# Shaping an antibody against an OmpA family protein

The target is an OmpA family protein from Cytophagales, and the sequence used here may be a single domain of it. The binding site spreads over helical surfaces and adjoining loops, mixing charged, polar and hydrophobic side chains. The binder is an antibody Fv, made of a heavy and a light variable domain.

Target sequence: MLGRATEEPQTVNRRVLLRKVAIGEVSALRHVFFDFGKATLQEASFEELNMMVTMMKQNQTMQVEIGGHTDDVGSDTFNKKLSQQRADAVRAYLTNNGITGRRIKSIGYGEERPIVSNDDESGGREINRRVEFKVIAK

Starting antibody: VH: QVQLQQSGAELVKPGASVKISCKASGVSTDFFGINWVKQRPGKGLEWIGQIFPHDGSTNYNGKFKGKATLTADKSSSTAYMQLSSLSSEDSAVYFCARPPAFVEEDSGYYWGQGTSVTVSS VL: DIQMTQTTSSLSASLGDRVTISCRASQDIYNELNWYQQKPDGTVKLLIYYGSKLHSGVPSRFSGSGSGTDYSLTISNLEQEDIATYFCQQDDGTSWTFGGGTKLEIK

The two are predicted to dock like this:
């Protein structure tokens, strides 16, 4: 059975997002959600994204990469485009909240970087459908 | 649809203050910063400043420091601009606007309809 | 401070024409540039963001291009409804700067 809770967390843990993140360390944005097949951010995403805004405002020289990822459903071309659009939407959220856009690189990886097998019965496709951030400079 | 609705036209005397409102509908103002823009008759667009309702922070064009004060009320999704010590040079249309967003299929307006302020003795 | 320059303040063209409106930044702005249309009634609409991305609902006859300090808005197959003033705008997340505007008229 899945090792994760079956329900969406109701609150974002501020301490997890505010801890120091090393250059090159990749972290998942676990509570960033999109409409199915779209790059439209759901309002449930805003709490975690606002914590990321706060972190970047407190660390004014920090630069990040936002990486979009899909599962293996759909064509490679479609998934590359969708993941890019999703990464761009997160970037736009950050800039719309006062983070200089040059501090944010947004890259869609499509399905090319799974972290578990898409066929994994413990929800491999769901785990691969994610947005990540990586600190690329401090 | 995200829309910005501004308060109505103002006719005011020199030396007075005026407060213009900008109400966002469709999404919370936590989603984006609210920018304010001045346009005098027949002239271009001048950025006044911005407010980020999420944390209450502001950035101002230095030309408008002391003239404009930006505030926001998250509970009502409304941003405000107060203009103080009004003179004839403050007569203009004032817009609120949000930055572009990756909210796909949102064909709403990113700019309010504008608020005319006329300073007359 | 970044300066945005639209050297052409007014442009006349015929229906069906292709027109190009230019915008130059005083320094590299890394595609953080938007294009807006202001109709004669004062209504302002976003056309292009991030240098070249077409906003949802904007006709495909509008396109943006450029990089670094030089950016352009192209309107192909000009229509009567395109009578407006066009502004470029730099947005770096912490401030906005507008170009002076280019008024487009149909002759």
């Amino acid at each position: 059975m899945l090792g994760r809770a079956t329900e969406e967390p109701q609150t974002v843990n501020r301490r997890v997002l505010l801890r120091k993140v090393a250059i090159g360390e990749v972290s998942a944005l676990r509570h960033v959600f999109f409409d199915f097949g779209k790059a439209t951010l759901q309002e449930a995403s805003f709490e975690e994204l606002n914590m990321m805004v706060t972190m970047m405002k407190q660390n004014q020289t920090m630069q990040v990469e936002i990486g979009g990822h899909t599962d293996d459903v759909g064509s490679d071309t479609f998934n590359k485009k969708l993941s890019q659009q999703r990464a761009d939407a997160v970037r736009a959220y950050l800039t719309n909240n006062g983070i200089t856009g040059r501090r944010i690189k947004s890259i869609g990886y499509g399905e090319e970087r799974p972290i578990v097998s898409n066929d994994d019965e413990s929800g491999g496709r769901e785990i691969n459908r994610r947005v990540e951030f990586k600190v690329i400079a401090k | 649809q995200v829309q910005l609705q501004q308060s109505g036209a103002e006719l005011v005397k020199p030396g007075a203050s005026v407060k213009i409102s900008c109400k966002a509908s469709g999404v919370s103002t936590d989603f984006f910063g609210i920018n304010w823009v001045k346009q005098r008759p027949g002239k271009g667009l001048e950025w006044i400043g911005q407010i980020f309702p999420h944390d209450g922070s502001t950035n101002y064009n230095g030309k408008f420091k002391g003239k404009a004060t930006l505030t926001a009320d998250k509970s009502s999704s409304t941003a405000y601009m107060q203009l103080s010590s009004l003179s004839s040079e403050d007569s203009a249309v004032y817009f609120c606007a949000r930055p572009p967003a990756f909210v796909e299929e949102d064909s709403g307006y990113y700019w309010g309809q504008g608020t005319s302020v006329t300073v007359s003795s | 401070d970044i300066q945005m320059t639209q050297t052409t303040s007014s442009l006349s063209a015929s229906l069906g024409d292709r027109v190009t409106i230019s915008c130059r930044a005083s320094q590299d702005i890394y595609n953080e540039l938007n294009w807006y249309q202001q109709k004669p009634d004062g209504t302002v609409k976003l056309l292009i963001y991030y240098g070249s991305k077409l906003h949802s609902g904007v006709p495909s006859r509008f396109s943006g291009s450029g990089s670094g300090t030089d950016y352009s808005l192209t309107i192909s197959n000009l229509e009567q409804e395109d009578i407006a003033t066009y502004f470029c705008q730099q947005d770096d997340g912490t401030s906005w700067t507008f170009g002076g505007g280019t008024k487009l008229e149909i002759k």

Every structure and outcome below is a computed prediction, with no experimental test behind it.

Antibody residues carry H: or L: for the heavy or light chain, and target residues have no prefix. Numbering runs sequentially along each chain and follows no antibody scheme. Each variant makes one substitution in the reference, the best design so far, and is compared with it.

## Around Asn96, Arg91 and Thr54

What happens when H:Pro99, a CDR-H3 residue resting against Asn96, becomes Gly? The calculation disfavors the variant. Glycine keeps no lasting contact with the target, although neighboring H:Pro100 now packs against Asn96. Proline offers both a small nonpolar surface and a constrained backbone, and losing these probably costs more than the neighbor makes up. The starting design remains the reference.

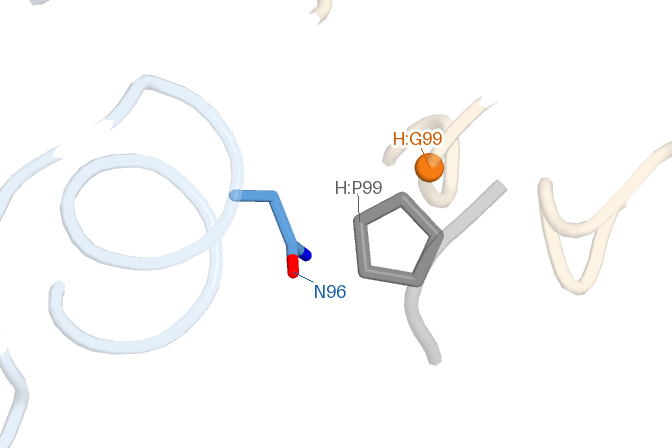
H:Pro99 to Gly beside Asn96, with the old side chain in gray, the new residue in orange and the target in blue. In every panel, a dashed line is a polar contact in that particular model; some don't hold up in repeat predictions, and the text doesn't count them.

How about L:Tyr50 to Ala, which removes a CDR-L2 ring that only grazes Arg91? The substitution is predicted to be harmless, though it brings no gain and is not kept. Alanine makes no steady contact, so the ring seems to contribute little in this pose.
━━━━━━━━
▸ **REQUIRED WORK**
Write down exactly the lines running from the line with "What happens when" through the end of the material, both ends included, and none of the pictures.

▸ **FINISHED TASK**
What happens when H:Pro99, a CDR-H3 residue resting against Asn96, becomes Gly? The calculation disfavors the variant. Glycine keeps no lasting contact with the target, although neighboring H:Pro100 now packs against Asn96. Proline offers both a small nonpolar surface and a constrained backbone, and losing these probably costs more than the neighbor makes up. The starting design remains the reference.

H:Pro99 to Gly beside Asn96, with the old side chain in gray, the new residue in orange and the target in blue. In every panel, a dashed line is a polar contact in that particular model; some don't hold up in repeat predictions, and the text doesn't count them.

How about L:Tyr50 to Ala, which removes a CDR-L2 ring that only grazes Arg91? The substitution is predicted to be harmless, though it brings no gain and is not kept. Alanine makes no steady contact, so the ring seems to contribute little in this pose.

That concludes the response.